An exact copy of every line from the one holding "Introducing p.Ser53Tyr in" to the end of the entries below is required; leave the pictures out.

━━━ Records to process

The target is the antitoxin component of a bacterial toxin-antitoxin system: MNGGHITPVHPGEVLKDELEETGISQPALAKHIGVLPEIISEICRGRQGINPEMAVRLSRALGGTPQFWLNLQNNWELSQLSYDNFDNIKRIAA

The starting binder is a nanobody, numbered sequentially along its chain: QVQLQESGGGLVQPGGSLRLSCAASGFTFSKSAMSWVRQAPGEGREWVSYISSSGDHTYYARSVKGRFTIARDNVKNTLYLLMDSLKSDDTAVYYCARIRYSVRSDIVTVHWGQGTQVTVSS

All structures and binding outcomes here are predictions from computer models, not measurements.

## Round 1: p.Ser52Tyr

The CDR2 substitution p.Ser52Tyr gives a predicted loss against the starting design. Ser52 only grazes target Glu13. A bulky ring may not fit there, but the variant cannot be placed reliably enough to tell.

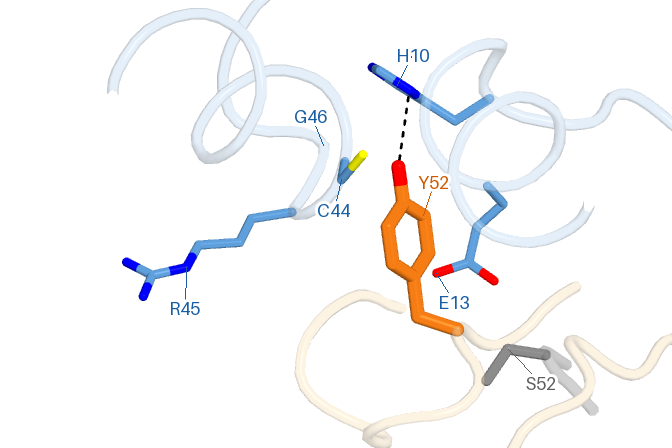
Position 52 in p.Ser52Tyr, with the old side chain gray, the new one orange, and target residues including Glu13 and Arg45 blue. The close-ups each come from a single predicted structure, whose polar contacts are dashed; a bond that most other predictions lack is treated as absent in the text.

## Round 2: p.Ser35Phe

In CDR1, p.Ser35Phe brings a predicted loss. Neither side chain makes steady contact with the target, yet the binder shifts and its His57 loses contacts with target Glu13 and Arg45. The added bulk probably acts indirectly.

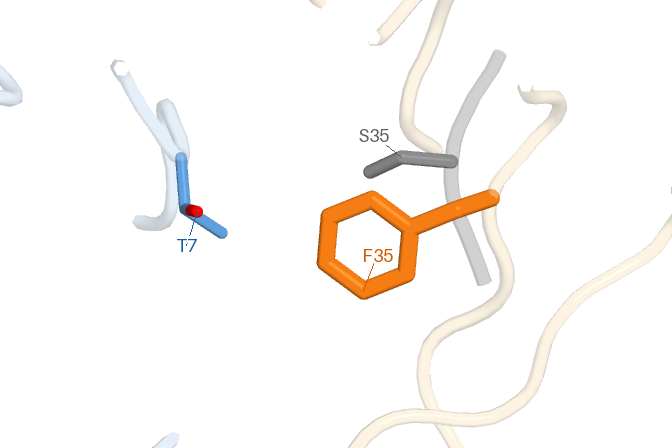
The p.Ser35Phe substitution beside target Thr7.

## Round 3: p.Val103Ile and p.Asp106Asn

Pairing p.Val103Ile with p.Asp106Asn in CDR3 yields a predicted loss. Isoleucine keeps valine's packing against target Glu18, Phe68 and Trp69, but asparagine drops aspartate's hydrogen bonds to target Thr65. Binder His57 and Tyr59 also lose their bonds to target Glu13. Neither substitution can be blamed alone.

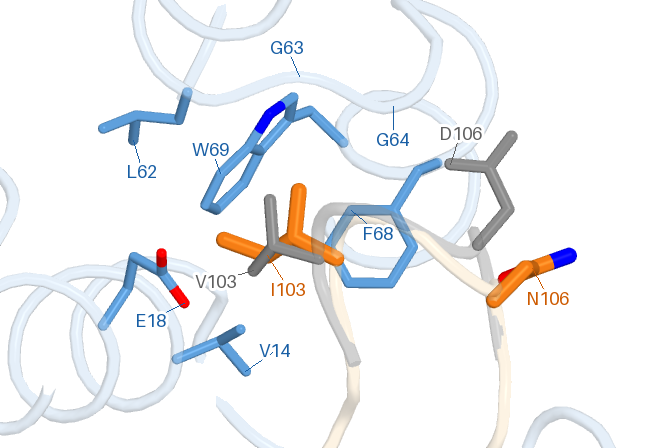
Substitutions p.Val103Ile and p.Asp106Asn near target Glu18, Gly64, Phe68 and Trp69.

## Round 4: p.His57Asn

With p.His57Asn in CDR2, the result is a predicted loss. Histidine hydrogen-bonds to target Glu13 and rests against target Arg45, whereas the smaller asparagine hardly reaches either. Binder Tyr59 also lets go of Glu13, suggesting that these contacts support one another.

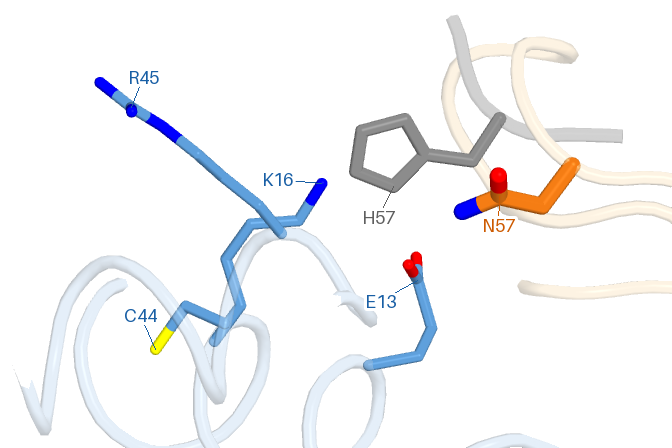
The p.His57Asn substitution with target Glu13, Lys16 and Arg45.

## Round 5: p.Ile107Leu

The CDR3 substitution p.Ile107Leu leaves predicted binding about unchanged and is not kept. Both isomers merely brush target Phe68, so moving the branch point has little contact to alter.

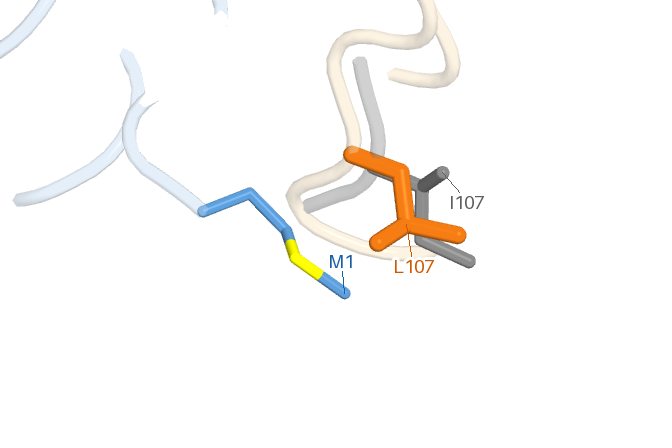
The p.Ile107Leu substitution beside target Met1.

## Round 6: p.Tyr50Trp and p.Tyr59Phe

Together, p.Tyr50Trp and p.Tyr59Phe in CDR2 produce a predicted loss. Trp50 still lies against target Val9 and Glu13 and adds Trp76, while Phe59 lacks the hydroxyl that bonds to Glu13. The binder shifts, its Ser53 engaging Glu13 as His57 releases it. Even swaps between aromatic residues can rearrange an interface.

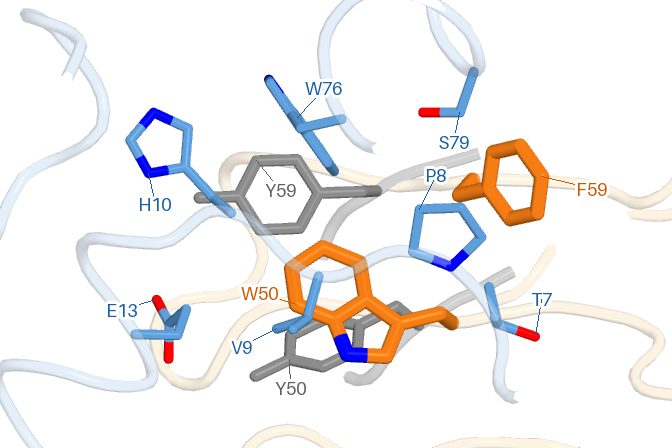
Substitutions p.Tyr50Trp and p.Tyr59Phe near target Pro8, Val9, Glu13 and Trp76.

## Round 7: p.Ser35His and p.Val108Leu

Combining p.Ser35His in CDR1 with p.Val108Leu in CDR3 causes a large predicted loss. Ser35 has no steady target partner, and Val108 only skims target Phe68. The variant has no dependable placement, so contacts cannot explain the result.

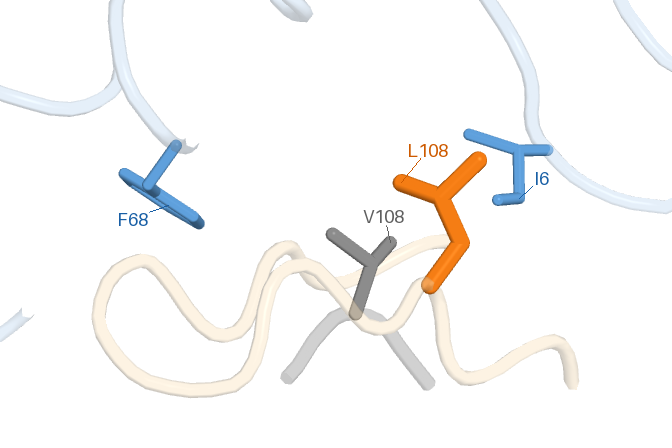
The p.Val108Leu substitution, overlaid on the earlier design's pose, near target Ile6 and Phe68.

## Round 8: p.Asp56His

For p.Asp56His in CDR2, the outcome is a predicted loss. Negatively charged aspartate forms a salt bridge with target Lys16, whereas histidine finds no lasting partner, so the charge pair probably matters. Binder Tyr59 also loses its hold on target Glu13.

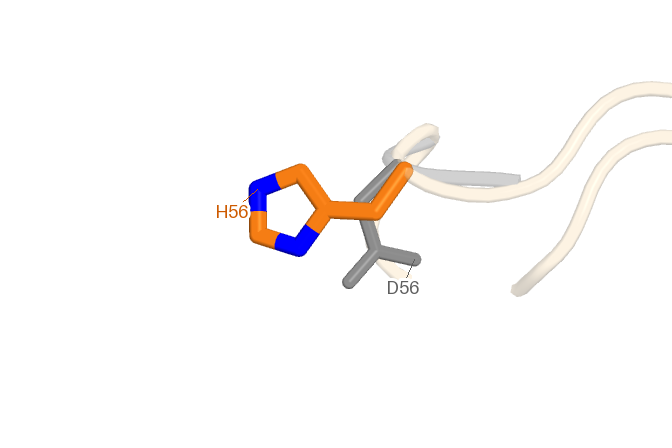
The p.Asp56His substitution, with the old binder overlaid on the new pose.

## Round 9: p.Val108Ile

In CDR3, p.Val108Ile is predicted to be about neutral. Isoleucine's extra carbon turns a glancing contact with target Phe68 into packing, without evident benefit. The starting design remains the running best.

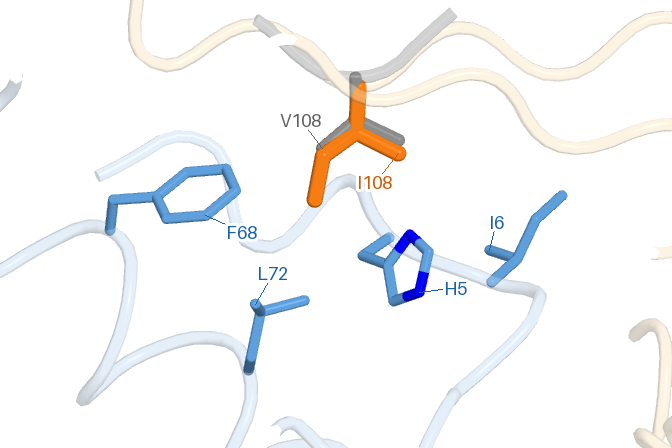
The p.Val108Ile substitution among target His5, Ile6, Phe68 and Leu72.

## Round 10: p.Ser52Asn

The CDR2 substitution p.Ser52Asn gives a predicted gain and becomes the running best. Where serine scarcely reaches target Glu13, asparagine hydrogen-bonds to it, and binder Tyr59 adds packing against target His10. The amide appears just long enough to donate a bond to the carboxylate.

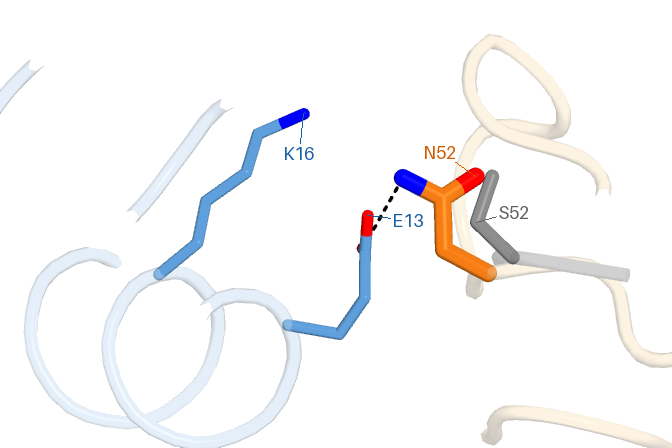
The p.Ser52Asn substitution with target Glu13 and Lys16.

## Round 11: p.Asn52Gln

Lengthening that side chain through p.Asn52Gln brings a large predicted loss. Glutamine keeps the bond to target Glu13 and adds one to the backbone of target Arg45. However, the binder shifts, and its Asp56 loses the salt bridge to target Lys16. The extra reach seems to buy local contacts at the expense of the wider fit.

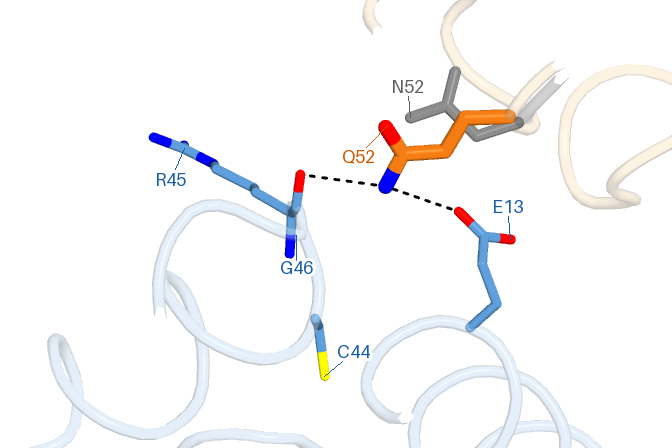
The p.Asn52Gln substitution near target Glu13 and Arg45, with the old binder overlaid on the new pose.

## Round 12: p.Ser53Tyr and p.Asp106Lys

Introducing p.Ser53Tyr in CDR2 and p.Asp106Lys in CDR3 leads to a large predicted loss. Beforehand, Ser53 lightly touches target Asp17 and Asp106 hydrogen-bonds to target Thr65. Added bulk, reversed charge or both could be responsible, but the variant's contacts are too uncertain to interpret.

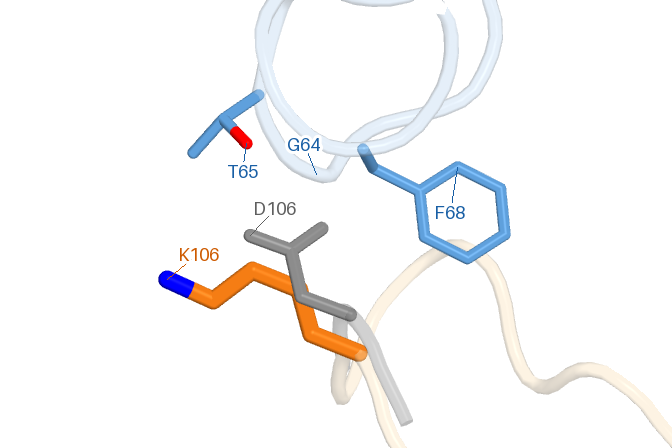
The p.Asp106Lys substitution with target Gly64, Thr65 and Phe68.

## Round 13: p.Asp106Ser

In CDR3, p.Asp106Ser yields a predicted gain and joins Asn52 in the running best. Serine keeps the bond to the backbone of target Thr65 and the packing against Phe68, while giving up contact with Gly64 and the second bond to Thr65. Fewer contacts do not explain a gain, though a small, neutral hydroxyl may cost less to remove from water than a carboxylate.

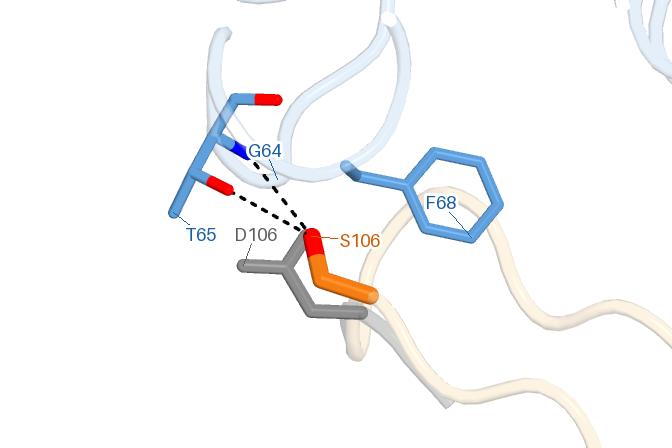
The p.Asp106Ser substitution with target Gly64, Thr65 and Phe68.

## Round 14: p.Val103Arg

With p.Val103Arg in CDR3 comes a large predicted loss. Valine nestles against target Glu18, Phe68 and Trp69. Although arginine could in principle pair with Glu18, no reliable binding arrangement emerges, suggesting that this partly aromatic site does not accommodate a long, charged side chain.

━━━━━━

* Exercise answer:
Introducing p.Ser53Tyr in CDR2 and p.Asp106Lys in CDR3 leads to a large predicted loss. Beforehand, Ser53 lightly touches target Asp17 and Asp106 hydrogen-bonds to target Thr65. Added bulk, reversed charge or both could be responsible, but the variant's contacts are too uncertain to interpret.

The p.Asp106Lys substitution with target Gly64, Thr65 and Phe68.

## Round 13: p.Asp106Ser

In CDR3, p.Asp106Ser yields a predicted gain and joins Asn52 in the running best. Serine keeps the bond to the backbone of target Thr65 and the packing against Phe68, while giving up contact with Gly64 and the second bond to Thr65. Fewer contacts do not explain a gain, though a small, neutral hydroxyl may cost less to remove from water than a carboxylate.

The p.Asp106Ser substitution with target Gly64, Thr65 and Phe68.

## Round 14: p.Val103Arg

With p.Val103Arg in CDR3 comes a large predicted loss. Valine nestles against target Glu18, Phe68 and Trp69. Although arginine could in principle pair with Glu18, no reliable binding arrangement emerges, suggesting that this partly aromatic site does not accommodate a long, charged side chain.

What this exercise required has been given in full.